Items from a data source
□ □ □ □

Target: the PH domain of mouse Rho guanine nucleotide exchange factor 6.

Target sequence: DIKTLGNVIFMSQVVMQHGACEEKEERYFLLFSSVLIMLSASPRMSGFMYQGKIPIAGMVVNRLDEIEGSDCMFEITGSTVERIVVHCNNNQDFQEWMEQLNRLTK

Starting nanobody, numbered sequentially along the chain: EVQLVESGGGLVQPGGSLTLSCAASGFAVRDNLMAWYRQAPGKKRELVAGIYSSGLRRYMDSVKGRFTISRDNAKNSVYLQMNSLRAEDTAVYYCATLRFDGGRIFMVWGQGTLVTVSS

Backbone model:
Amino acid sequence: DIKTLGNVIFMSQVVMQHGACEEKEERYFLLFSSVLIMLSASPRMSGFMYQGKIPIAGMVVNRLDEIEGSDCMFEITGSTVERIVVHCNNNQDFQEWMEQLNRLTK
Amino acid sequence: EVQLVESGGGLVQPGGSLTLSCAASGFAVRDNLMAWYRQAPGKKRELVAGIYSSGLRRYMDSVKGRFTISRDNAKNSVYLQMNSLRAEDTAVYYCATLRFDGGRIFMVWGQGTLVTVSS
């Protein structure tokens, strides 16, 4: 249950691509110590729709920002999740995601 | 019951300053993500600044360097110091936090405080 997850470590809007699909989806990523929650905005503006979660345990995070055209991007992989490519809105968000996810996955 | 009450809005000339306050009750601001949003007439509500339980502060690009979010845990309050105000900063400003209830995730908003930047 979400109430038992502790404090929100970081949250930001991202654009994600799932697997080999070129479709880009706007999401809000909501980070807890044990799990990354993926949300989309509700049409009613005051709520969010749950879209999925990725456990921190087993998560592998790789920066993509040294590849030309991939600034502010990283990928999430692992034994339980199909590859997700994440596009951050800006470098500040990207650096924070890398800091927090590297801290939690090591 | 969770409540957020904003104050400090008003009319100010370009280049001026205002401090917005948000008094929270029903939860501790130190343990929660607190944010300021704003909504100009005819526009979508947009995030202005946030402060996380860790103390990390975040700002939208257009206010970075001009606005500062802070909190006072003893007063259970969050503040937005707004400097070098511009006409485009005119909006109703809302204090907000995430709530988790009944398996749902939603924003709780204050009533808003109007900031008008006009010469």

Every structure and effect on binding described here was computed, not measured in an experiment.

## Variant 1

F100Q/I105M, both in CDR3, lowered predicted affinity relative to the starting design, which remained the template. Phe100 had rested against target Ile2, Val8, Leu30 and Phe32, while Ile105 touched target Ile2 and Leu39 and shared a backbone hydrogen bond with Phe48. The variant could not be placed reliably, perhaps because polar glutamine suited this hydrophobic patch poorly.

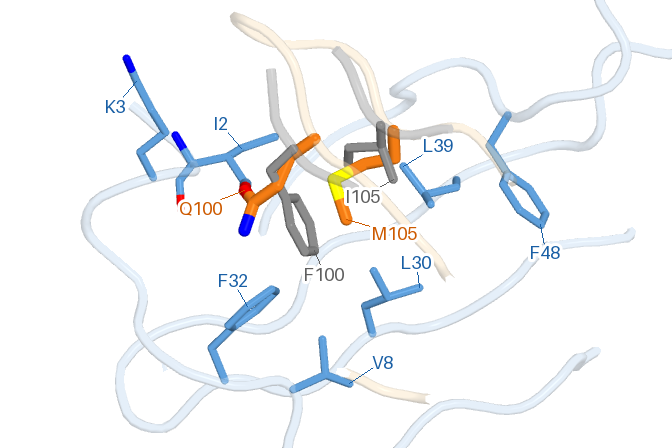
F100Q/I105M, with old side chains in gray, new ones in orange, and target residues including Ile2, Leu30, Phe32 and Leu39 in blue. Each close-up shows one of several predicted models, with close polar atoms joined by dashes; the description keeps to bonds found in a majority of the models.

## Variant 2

□ □ □ □

§ DESCRIPTION OF THE TASK: In the records above, find the line that contains "## Variant 1". Retype it and every line after it, exactly, leaving out all pictures.

§ EXERCISE RESULT:
## Variant 1

F100Q/I105M, both in CDR3, lowered predicted affinity relative to the starting design, which remained the template. Phe100 had rested against target Ile2, Val8, Leu30 and Phe32, while Ile105 touched target Ile2 and Leu39 and shared a backbone hydrogen bond with Phe48. The variant could not be placed reliably, perhaps because polar glutamine suited this hydrophobic patch poorly.

F100Q/I105M, with old side chains in gray, new ones in orange, and target residues including Ile2, Leu30, Phe32 and Leu39 in blue. Each close-up shows one of several predicted models, with close polar atoms joined by dashes; the description keeps to bonds found in a majority of the models.

## Variant 2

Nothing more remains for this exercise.